Sometimes you need to forget about using a torque wrench on very small bolts, such as the chain slider retaining bolts, oil line/strainer clamp, or where rubber and plastic are involved (they seem to deform before the specified torque is reached). The best laugh I've had is Yamaha wants us to torque the air filter's wing nut. :) Anybody got a torque wrench to fit that one?!


you're advice is always great, but you've unleashed a bidding war amongst fellow TTers for that once cheap torque wrench so we can all start installing the 03 cam... :)

My Sears inch-lbs (25-250) wrench goes for something like $70 or $80 - I forgot. Go online to http://www.sears.com and you'll find it (in case the price war goes too far)...

If the chain jumps a tooth dont panic. Just double check the TDC mark on the crank shaft and the punch marks on the cams ( lined up with the surface of the head) you should be good to go, Put your finger in the camchain tensioner hole to take up any slack and you will get a more accurate reading.

Good posts everyone. A few additions.

1) The Sears torque wrench is a 3/8" drive. It will work but as wrooster pointed out go slowly and be careful. With mine (I have the Sears) I usually torque to 5 ft lbs first on all then to 7.2 ft lbs.

2) It is not only important to torque properly but you must tighten the bolts in a criss-cross pattern so cam cap seats evenly across all lobes. Just like putting a tire back on a car. I usually hand tighten in a criss-cross pattern, torque to 5 in a criss-cross pattern starting on the same bolt, and then torque to 7.2 in a criss-cross pattern starting on the same bolt.

3) If you jump the timing chain go to the following link to time from scratch:


>1) The Sears torque wrench is a 3/8" drive. It will work but as wrooster pointed out go slowly and be careful.

I'm confused here. Why does the drive size make any difference? I was thinking the only thing that matters is the torque range (i.e 25-250 in/lbs). Why would a 1/4" drive torque a bolt any more accurately than a 3/8" drive?

Reason I'm wondering is that I have that exact same Craftsman torque wrench and I'm doing my cam install this evening. I've used that wrench for everything from oil changes on the 250F to the valve cover bolts on my car. Is there really a difference in the drive size?

Generally speaking, the 1/4" click torque wrench will go to a lower range and be more accurate. The bigger wrenches have a higher torque range and the extremes of them ranges aren't where they are most accurate or easy to feel the clicks. Another thing is the size. It's much easier to get my 1/4" wrench on some of the cam tower bolt heads.
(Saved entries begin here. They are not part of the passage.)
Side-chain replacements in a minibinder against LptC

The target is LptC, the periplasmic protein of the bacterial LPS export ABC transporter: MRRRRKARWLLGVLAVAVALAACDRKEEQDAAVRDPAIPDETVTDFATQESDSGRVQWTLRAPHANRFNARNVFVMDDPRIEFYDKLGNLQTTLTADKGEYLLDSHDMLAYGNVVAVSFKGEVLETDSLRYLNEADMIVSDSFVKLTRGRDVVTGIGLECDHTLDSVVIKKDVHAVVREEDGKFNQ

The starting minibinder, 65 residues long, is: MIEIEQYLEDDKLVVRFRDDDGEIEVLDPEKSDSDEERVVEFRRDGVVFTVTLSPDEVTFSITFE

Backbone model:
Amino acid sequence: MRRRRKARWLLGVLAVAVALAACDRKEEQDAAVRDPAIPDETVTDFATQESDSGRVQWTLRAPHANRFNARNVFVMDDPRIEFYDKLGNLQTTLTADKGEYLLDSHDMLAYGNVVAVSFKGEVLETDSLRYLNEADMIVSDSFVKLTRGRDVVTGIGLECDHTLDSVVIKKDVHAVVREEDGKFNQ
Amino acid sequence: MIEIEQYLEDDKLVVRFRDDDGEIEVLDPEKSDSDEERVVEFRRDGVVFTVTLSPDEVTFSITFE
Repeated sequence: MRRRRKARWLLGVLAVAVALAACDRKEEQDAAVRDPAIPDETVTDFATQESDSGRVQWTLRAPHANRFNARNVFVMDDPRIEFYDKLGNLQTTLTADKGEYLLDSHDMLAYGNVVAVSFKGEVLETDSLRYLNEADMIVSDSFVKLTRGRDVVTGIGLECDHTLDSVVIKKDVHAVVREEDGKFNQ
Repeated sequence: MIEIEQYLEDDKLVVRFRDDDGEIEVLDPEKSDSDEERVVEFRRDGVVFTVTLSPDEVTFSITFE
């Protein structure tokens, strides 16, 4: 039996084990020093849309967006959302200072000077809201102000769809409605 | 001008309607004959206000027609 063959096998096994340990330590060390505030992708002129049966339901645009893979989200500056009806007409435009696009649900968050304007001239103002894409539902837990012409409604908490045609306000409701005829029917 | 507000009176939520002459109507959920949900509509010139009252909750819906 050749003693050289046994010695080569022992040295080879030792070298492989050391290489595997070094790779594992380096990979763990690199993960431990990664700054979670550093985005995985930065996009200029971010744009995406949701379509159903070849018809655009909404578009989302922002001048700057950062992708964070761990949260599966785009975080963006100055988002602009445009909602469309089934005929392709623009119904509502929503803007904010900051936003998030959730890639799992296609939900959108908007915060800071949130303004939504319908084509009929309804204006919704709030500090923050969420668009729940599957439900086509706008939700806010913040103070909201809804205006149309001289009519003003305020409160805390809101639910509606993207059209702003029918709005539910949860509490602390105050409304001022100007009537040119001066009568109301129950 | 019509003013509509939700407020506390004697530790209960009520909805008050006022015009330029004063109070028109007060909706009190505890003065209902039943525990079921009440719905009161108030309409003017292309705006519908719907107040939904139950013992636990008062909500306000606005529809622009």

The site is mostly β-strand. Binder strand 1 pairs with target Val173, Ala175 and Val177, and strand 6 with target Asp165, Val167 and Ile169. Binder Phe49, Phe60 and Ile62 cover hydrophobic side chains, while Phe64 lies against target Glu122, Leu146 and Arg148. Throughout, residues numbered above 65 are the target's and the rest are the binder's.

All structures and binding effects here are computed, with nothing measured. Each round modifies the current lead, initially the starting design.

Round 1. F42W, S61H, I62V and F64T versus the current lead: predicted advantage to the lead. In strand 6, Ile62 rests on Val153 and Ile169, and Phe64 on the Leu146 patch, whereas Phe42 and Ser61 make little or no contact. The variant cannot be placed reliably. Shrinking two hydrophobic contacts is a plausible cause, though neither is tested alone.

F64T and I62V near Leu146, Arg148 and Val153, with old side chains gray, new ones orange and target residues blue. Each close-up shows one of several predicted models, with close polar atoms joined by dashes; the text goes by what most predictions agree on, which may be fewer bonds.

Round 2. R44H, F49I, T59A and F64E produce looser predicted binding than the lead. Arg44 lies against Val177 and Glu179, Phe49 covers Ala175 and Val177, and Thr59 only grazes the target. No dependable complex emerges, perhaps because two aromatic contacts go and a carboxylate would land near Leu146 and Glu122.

Here is an old trick I used. Wrap a zip tie around the intake cam and chain before you remove the exhaust cam. Then there is no chance of it jumping a tooth.



Wished I'd of seen that little tip before hand. I had to redo timing from scratch due to chain jumping. That's what I get for wrenching with a bad hangover. :) (damn raiders) But I must agree with everyone else, definately the best mod to date. :D

Those are good tips. Also try leaving the spark plug in this will keep the engine from turning over so easily. also put your finger in the cam chain tensioner hole to remove the slack when checking the reference marks.

If it slips a tooth or three dont worrie, the chain doesnt care where it is as long as all three reference marks line up and there is not excessive slack between the cam sprockets.